■ Work item ■
Examine each line of the data, and copy the ones containing "sequence".

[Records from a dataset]
════════
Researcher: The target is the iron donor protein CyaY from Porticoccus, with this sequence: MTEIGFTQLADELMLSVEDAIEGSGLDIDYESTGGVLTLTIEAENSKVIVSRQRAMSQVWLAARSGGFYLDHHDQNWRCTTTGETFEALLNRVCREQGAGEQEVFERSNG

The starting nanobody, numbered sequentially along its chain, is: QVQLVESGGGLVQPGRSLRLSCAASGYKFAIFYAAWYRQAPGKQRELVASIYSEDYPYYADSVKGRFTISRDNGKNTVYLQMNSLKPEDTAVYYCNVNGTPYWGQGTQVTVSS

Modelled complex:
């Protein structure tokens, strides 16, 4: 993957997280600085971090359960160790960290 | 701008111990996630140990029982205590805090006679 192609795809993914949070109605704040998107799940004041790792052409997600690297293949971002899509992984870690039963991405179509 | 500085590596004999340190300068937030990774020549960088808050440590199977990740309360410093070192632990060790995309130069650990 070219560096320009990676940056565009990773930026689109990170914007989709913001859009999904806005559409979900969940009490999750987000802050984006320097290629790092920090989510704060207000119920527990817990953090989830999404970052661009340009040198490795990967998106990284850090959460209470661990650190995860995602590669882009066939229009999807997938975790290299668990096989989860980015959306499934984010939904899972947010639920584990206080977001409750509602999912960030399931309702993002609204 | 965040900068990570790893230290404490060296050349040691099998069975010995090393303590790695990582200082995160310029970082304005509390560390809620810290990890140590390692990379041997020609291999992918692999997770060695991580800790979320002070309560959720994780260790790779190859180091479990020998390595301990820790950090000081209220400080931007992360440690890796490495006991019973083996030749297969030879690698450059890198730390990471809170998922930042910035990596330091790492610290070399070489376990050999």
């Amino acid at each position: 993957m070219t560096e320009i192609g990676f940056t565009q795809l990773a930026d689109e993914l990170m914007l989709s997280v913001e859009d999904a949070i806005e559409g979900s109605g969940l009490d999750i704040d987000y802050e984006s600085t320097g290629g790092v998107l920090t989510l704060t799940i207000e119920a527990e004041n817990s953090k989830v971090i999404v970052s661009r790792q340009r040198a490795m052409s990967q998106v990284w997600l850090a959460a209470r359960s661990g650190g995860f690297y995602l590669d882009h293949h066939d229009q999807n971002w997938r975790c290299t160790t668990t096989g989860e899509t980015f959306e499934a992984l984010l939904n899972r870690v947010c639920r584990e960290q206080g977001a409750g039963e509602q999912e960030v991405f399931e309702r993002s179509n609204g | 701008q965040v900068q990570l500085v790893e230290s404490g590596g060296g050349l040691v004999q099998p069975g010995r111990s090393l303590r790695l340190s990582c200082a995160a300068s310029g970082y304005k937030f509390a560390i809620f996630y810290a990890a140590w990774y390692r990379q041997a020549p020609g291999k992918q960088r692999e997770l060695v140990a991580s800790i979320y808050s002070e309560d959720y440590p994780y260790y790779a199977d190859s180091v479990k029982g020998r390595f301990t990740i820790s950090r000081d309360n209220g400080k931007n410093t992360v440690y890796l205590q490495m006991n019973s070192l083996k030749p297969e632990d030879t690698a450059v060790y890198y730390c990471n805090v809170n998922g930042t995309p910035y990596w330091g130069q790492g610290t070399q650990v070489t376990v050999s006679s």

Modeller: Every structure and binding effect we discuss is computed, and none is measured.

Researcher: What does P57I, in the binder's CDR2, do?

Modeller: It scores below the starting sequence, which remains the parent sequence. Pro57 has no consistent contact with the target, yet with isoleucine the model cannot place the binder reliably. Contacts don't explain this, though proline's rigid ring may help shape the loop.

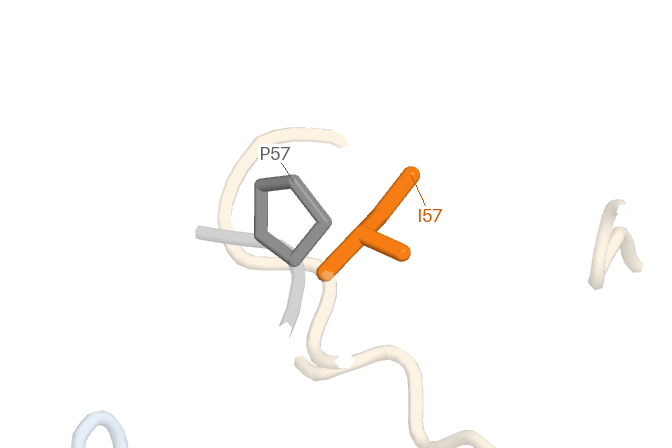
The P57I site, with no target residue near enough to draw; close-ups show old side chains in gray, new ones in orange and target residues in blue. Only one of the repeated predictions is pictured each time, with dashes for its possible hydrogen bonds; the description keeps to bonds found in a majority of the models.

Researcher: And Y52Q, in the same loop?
════════
■ Your solution ■
Researcher: The target is the iron donor protein CyaY from Porticoccus, with this sequence: MTEIGFTQLADELMLSVEDAIEGSGLDIDYESTGGVLTLTIEAENSKVIVSRQRAMSQVWLAARSGGFYLDHHDQNWRCTTTGETFEALLNRVCREQGAGEQEVFERSNG
Modeller: It scores below the starting sequence, which remains the parent sequence. Pro57 has no consistent contact with the target, yet with isoleucine the model cannot place the binder reliably. Contacts don't explain this, though proline's rigid ring may help shape the loop.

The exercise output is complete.